Commodities trading company Trafigura has renewed and increased its US$1.76bn syndicated revolving credit and term loan facility for Asia.
The facility, which was oversubscribed, was initially launched at US$1.2bn.
This is the second year in a row that the facility was oversubscribed, being launched at US$900mn this time last year.
The original mandated lead arrangers and bookrunners for the deal were ANZ, Industrial and Commercial Bank of China, Standard Chartered, DBS, National Australia Bank and Sumitomo Mitsui Banking Corporation.
During syndication, the Bank of China joined as an original mandated lead arranger and bookrunner.
This year, the facility is comprised of a 364-day revolving credit facility, with three-year and five-year term loan facilities.

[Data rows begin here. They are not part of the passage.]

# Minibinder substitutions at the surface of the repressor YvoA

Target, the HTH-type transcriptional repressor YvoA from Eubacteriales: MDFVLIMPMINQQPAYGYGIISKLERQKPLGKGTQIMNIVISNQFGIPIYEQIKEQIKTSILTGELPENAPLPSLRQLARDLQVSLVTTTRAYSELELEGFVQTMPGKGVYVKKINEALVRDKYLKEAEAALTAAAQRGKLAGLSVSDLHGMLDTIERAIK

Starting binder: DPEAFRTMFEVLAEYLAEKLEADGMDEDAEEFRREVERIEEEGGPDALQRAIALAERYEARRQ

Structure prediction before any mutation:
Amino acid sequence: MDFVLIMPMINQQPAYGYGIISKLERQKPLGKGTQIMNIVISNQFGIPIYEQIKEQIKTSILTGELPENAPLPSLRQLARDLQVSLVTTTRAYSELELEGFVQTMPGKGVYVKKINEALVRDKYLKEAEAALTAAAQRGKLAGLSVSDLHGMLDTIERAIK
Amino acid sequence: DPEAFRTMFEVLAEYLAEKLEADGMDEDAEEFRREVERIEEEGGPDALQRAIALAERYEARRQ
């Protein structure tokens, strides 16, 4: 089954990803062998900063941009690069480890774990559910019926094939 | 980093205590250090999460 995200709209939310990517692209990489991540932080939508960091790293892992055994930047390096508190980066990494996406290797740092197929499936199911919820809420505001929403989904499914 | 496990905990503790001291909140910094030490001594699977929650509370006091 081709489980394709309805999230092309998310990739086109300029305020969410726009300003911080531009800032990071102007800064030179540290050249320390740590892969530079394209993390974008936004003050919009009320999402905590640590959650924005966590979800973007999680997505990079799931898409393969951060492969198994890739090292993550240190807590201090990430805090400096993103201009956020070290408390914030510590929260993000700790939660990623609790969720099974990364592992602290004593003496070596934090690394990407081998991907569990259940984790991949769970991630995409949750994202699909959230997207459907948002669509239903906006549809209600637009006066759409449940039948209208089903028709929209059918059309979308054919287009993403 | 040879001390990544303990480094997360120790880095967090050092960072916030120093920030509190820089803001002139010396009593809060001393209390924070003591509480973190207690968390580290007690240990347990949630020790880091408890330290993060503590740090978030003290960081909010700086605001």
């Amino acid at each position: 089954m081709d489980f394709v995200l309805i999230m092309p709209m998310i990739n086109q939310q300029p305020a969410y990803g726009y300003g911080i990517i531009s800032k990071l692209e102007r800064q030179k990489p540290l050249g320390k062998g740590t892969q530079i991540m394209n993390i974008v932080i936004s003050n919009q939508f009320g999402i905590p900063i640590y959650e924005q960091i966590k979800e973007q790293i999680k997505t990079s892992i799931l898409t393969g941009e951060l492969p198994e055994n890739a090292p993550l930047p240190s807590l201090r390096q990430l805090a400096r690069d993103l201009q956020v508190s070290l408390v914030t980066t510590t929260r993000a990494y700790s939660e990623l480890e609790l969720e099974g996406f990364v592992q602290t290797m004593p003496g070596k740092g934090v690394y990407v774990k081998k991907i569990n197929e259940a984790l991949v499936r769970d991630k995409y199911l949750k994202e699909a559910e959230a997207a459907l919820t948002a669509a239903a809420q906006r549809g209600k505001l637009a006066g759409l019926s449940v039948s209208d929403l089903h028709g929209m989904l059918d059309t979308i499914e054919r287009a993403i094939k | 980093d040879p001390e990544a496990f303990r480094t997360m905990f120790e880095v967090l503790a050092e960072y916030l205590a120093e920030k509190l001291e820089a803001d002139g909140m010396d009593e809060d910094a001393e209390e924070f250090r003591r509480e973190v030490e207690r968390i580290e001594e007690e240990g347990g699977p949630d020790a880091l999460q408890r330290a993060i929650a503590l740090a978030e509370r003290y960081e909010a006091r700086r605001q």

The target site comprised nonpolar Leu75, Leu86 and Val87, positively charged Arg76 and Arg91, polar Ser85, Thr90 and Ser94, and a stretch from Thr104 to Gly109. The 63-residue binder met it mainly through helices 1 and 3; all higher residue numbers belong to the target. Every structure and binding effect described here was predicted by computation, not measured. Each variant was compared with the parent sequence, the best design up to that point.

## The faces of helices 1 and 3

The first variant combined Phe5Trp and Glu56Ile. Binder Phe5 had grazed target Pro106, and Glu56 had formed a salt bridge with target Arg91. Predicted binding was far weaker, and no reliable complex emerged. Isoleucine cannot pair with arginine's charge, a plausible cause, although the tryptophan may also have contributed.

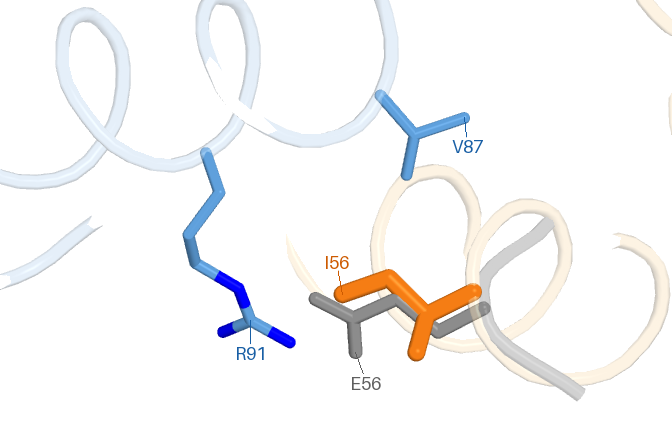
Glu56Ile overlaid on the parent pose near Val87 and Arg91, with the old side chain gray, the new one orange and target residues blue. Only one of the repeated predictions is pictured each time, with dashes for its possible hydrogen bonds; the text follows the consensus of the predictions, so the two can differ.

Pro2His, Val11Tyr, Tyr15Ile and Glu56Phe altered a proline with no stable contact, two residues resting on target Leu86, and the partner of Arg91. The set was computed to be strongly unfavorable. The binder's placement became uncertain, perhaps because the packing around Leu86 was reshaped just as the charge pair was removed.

It also includes a Chinese renminbi (RMB) financing tranche.
Trafigura is the first trader to offer a RMB-funded facility, which led to seven new banks joining the facility and significantly increased the company’s exposure with Taiwanese banks in particular, the company outlines.
“We attracted 13 new banks to this facility, including the seven that supported the RMB tranche. In total, 38 banks are committed to the facility, which demonstrates growing awareness throughout the Asia Pacific region about the success of Trafigura’s business model,” Pierre Lorinet, CFO and Asian managing director of Trafigura, comments.